(Stored items from a collection)
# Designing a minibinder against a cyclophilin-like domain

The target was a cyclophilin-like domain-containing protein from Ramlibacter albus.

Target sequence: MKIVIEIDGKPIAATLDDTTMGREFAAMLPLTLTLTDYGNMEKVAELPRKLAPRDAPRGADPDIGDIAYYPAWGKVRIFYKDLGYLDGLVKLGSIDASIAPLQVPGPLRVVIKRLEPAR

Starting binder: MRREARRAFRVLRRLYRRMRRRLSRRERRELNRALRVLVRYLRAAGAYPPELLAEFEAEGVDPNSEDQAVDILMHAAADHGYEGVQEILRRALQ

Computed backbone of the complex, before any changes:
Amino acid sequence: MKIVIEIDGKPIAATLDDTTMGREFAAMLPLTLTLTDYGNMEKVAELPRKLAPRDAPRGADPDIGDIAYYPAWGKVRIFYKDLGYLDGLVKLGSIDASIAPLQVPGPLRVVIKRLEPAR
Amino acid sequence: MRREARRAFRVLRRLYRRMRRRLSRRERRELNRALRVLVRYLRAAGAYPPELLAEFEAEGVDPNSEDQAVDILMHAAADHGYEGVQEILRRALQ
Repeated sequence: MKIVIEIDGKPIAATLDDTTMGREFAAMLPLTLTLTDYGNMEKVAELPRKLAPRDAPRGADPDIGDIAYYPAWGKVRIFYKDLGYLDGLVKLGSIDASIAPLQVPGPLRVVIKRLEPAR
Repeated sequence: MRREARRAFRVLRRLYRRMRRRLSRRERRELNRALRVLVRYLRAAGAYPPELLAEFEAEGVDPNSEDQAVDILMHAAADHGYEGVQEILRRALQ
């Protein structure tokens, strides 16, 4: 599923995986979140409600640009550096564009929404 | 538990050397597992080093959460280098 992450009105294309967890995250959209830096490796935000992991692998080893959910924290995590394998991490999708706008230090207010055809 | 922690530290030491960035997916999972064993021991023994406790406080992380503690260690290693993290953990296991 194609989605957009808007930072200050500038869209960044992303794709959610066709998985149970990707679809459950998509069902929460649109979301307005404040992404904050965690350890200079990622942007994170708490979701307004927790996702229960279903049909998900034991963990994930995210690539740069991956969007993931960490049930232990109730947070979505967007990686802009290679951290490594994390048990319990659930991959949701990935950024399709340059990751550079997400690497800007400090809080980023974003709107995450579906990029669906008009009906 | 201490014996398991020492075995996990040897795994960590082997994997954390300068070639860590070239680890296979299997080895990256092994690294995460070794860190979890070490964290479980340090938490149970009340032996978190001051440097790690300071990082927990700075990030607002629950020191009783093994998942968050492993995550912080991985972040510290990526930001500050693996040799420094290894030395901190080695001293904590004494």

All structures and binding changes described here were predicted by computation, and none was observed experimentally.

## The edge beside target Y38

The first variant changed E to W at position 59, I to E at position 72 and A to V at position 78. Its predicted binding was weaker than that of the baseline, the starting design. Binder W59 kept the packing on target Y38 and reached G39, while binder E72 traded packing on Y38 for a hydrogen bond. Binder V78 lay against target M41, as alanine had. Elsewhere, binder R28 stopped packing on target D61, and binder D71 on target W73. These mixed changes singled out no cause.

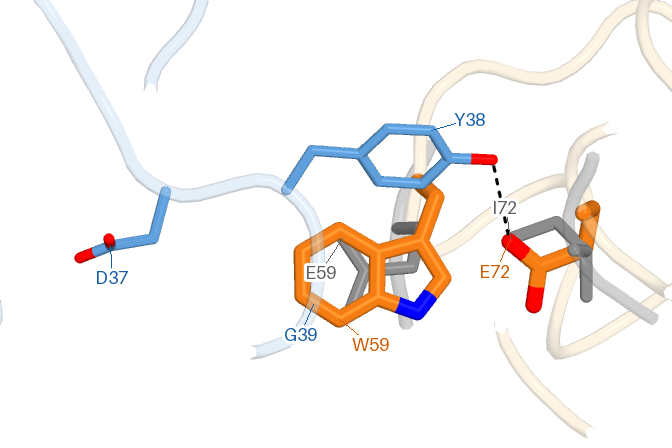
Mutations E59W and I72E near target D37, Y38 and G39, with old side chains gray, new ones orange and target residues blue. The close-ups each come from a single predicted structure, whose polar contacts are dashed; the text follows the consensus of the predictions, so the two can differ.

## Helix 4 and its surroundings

REQUIREMENT: Say how many lines of the entries above include the word "sequence", giving the number alone.

REPLY TO THE TASK: 5